The Potomac River reached temptingly between Virginia and Maryland and seemed to offer the beginning of a water-assisted route to the western interior. A portage from the Potomac headwaters to the eastward-reaching fingers of the Monongahela River -- the Youghiogheny and Cheat Rivers -- was established. But traffic on both of those rivers was impeded by falls and whitewater -- ironically, giving both rivers their major present day attraction.
From the 1770s, Redstone's Old Fort -- today's Brownsville -- was also a major transportation and commerical center on the river. At the outflow of Dunlap's Creek into the Monongahela, it was on the route of Nemacolin's Trail, Burd's Road and the National Road.
Thirty-five miles above the Point at Pittsburgh, the Monongahela River enters Allegheny County at Beckets Run. Three miles downstream at Pigeon Creek, Devore's Ferry was chartered in 1775, laid out as Williamsport in 1796, and became Monongahela City in 1873. It was a starting point for many thousands of western travellers and a major boat building center. It was also a meeting point for citizens resisting the excise taxes during the 1791 Whiskey Rebellion.
Elizabeth, named in 1787 for the wife of the town's founder Stephen Bayard, was an important center of boat building. In 1793, a ship launched from the boatyards of John and Samuel Walker reached Philadelphia by way of New Orleans.
There were several attempts to tame the ebb and flow of the Mon and her tributaries. In 1841, Monongahela Navigation Company opened a series of small dams to maintain the river level. Attempts at canal building along the Youghiogheny River were ruined by flooding and the connection to the C&O Canal along the Potomac never materialized. In the 1860s, the river valleys, and former canal beds, provided natural paths for easy grades. The Baltimore and Ohio Railroad and its competitors found the river routes provided an advantage over the dificult routes faced by the Pennsylvania Railroad.

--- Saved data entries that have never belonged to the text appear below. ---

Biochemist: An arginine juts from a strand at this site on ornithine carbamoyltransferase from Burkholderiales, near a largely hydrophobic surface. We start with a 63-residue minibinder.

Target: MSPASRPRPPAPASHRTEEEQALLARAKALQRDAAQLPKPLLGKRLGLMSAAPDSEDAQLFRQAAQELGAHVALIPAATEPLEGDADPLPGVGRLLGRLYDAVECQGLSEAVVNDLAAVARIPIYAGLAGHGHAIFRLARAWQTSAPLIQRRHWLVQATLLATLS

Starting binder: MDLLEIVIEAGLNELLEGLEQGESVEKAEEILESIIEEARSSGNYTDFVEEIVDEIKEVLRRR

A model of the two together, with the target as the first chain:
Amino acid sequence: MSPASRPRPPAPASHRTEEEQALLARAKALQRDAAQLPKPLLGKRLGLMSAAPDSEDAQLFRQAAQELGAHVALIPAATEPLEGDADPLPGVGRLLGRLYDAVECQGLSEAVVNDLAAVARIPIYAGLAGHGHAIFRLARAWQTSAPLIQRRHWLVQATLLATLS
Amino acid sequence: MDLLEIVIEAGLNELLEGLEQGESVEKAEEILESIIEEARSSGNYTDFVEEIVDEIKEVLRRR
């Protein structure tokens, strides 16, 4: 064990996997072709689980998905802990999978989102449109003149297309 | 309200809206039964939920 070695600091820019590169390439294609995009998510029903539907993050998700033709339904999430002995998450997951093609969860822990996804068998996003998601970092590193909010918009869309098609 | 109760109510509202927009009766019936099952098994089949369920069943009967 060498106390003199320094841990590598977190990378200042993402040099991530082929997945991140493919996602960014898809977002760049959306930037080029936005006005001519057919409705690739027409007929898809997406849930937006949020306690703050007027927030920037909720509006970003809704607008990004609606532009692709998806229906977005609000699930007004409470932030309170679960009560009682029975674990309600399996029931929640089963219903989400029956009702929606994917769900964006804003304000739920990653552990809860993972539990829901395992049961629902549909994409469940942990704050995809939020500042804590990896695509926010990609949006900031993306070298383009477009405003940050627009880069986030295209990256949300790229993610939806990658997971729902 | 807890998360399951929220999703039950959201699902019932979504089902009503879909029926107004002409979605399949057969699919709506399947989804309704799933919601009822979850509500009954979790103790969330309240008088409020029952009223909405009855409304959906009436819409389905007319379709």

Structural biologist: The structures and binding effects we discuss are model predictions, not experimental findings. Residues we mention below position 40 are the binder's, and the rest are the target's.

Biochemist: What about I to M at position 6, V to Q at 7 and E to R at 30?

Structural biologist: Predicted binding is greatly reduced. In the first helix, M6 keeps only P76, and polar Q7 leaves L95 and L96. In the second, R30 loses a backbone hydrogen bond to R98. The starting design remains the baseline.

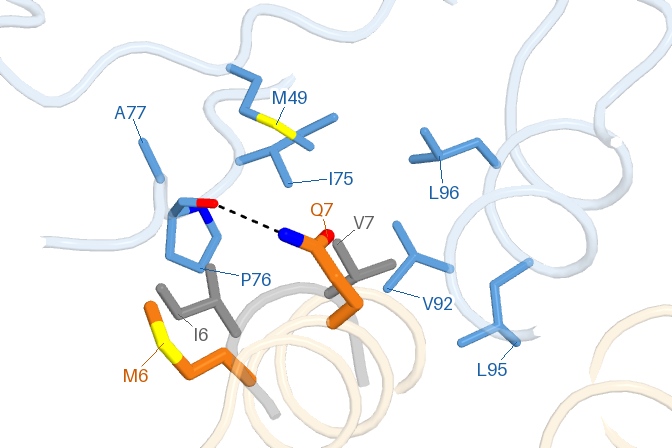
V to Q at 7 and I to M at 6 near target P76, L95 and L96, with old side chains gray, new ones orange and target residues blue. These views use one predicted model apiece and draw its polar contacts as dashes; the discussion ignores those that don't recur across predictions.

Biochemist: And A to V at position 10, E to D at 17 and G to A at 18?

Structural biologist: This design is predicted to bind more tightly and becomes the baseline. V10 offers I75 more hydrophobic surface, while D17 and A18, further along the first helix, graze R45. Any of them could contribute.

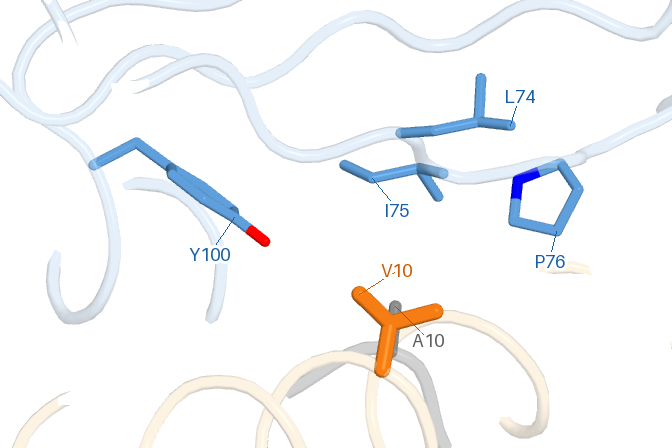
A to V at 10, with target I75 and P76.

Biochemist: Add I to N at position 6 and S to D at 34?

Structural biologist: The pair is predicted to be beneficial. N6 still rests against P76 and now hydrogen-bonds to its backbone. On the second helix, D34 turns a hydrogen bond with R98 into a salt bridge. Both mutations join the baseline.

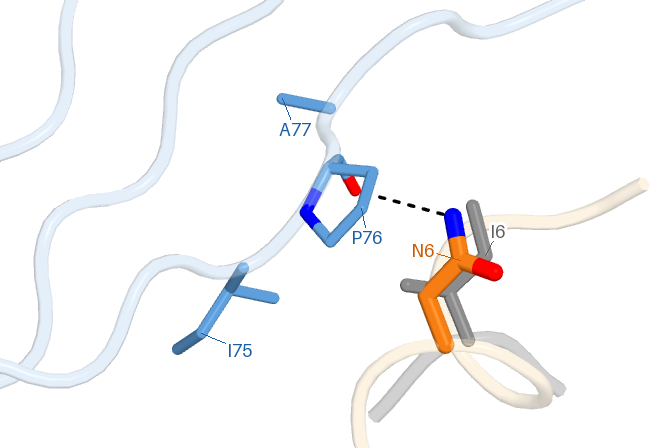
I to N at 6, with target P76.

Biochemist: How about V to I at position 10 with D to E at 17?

Yet, the rivers continued to allow cheap and easy transport of coal, coke, limestone. With the constant flow of water, the rail transport of iron ore, and an efficient method of shipping massive products, the wide river plains were natural sites for iron and steel manufacture. It was glass that was the valley's first major industry, but soon enough iron and steel overshadowed everything else. For over 100 years, the Mon River valley was the focal point of America's industrial might. The constant glow of the furnaces was a landmark to airline pilots; the smoke and grime seen as oppressive today was a symbol of prosperity. The 20 miles between Pittsburgh's South Side and Clairton were a nearly continuous amalgamation of steel mills. Today, only three facilities continue to operate: Edgar Thomson Works in Braddock, Irvin Works in West Mifflin and the Clairton Coke Works.
With the passing of the Steel Era, the Mon Valley declined severely. The blue skies returned and the hillsides were able to green again, but the towns which had grown up around the mills struggled to find new life. In many places, the factories have been completely erased leaving massive tracts of flat, vacant riverfront property. The Eliza Furnace site has become the Pittsburgh Technology Center with partnerships between higher education and high technology companies. The Homestead Works, site of the violent clash in 1892 which gave rise to labor unions, is now being reclaimed as a bit of suburbia surrounded by the former mill town. In Duquesne and McKeesport, the county's Regional Industrial Development Corporation has created industrial/business incubators to spur reinvestment and job opportunities in the valley.
And through it all the river continued its muddy flow. Slower than the Allegheny River, and overpowered when they join at the Point to become the Ohio, the power of the Mon is found on its surface. It is still one of the busiest conduits for transportation -- especially of bulk materials such as coal, coke and stone. Pittsburgh, at the Forks of the Ohio, remains one of the world's busiest inland ports: 44 million tons per year moves through the Port of Pittsburgh with about half of that on the Lower Monongahela. Yet the power of the Mon Valley is found not in its steel heritage, but in its resiliency in withstanding the changes.